Родители хвалили ее за то, что она читала Теофиля Готье. Это подсказало мне идею, как понравиться маме.
Я решила стать не по возрасту начитанной. Прочла «Отверженных». Какая книга! Мне пришлась по вкусу история о Козетте, которую мучило семейство Тенардье. Затаив дыхание, следила я за тем, как Жавер охотится на Жана Вальжана.
Начала я читать для того, чтобы мной восхищались. А вышло так, что стала восхищаться сама. Это оказалось упоительным занятием. От восхищения легче дышалось и покалывало в пальцах.

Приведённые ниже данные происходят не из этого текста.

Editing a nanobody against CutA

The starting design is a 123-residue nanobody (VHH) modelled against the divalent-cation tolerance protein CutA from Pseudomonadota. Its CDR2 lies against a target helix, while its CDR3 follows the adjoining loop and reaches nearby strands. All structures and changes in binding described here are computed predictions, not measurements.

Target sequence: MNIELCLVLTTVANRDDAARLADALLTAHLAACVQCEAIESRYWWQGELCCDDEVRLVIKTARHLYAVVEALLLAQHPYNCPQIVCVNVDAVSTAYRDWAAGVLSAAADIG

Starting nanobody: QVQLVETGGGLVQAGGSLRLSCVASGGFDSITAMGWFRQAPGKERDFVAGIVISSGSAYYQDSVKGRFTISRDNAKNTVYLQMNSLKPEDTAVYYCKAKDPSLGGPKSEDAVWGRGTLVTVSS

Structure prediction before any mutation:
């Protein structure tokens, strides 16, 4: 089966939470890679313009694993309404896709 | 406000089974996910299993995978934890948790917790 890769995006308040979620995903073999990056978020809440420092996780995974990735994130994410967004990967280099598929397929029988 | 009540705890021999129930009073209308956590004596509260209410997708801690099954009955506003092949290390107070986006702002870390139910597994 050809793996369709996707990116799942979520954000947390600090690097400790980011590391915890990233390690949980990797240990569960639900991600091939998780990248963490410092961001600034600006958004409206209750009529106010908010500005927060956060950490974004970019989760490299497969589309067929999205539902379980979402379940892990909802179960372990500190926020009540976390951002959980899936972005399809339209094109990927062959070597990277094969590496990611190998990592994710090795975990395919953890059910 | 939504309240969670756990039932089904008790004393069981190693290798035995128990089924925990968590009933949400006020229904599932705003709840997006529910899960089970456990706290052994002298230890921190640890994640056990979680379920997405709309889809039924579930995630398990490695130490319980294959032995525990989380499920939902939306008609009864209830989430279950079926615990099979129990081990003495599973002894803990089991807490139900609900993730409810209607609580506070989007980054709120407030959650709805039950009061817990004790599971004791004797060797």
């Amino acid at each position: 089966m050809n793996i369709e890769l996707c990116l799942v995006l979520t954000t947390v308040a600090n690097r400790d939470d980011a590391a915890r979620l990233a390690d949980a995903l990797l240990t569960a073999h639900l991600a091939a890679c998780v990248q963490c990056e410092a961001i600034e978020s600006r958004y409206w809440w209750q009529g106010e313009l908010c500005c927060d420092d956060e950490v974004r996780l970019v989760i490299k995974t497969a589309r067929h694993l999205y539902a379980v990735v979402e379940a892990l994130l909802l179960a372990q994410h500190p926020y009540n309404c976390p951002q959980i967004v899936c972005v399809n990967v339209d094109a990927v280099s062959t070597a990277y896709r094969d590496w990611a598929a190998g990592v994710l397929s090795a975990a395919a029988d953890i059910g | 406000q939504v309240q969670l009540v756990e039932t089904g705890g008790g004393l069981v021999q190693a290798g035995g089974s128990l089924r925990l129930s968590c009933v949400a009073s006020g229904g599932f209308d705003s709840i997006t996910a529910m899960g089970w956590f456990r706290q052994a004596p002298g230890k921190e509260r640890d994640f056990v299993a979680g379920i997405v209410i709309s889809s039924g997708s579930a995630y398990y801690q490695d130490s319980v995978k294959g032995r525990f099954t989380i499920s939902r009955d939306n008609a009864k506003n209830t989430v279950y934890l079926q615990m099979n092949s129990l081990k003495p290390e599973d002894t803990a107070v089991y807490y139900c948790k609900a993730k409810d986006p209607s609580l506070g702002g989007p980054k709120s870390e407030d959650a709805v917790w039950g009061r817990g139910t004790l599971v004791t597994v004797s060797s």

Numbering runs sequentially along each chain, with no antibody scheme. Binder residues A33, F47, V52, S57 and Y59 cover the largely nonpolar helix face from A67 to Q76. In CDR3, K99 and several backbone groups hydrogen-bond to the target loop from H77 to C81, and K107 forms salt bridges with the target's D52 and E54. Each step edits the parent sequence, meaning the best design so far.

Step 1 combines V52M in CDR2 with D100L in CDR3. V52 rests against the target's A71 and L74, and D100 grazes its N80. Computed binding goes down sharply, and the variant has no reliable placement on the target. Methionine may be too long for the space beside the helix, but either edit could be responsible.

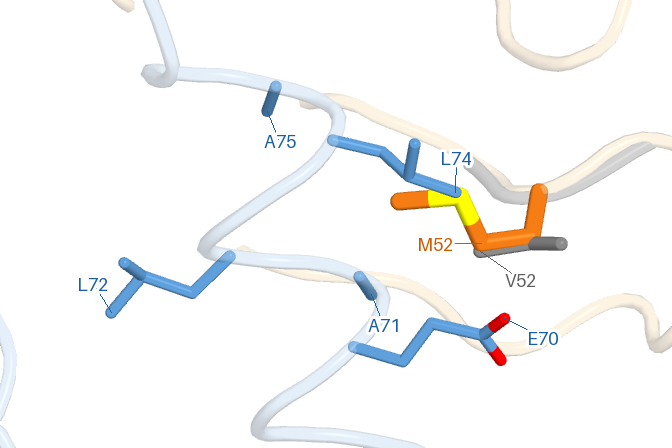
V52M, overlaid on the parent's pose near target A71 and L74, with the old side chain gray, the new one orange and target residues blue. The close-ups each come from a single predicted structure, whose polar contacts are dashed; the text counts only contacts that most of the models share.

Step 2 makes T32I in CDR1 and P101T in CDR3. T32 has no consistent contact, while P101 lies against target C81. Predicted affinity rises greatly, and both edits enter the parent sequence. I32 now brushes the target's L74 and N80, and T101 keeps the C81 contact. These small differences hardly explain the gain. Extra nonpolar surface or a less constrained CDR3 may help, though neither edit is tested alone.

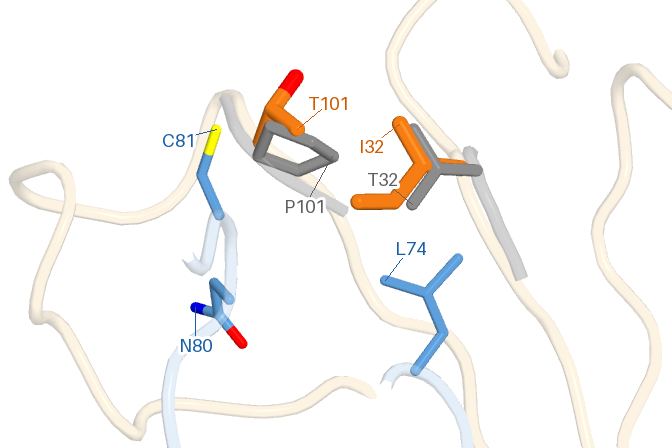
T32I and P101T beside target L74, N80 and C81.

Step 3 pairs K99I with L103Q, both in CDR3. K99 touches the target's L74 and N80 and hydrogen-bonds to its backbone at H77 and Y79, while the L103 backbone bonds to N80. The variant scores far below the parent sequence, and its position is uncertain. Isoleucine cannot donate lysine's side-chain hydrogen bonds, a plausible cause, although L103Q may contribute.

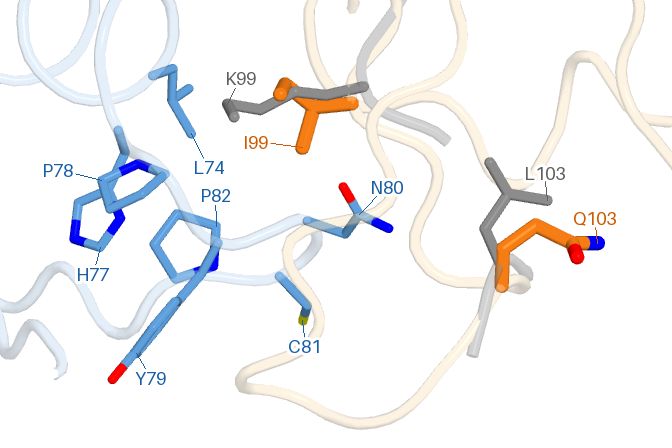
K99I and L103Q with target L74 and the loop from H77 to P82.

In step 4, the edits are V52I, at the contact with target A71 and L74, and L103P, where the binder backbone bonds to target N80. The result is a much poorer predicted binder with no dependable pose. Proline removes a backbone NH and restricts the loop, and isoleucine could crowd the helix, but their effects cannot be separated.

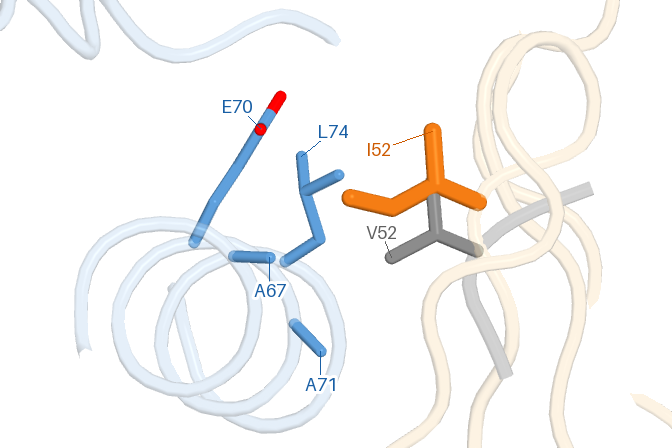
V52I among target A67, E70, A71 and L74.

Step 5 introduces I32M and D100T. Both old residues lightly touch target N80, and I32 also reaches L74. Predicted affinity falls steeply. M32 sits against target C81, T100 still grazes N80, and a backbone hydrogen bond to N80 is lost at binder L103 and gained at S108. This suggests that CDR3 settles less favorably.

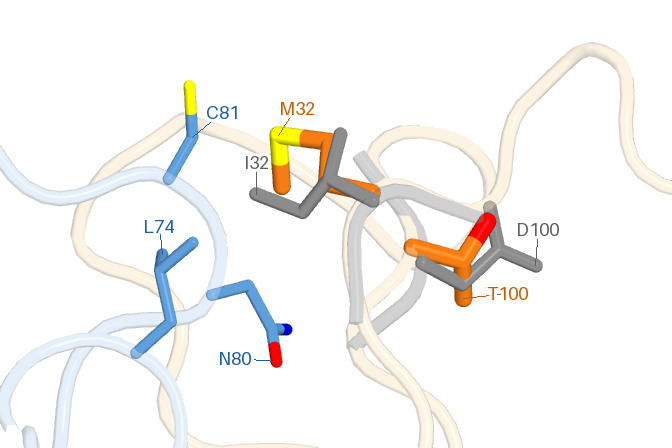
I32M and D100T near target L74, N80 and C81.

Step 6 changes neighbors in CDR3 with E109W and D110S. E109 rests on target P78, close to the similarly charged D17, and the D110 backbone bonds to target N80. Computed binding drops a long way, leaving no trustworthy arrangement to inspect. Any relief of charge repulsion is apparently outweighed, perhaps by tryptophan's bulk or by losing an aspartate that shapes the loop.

Чтение было постоянным источником восхищения. И я принялась много читать, чтобы побольше восхищаться.
Нью-йоркская жизнь была непрерывной чередой удовольствий.
Сплошная, бесконечная радость. Но мы с Жюльеттой давно поняли: все это временно, таков закон. Как только бельгийский МИД решит, мы поедем, куда пошлют.
Поэтому надо наслаждаться на всю катушку. В какую бы страну отца ни перевели, такой сногсшибательной больше не будет, нигде не будет столько виски и ночных увеселений.
Я влюбилась в Сьюзен Фаррелл, тогдашнюю американскую звезду балета. У нее была потрясающая пластика. Я ходила на все ее спектакли. А однажды дождалась ее за кулисами, чтобы купить балетные туфельки, в которых она танцевала. Она сняла их со своих крохотных ножек прямо под моим обожающим взглядом, надписала мне на память и поцеловала меня.
Я заметила, что, несмотря на разницу в возрасте, у нас с ней одинаковый размер. Вероятно, от постоянного хождения на пуантах ее большие пальцы скрючились. Я благоговейно надела туфельки и носила только их. На пуантах ходила по лицею. Теперь-то ясно, что она чокнутая, говорили мальчишки.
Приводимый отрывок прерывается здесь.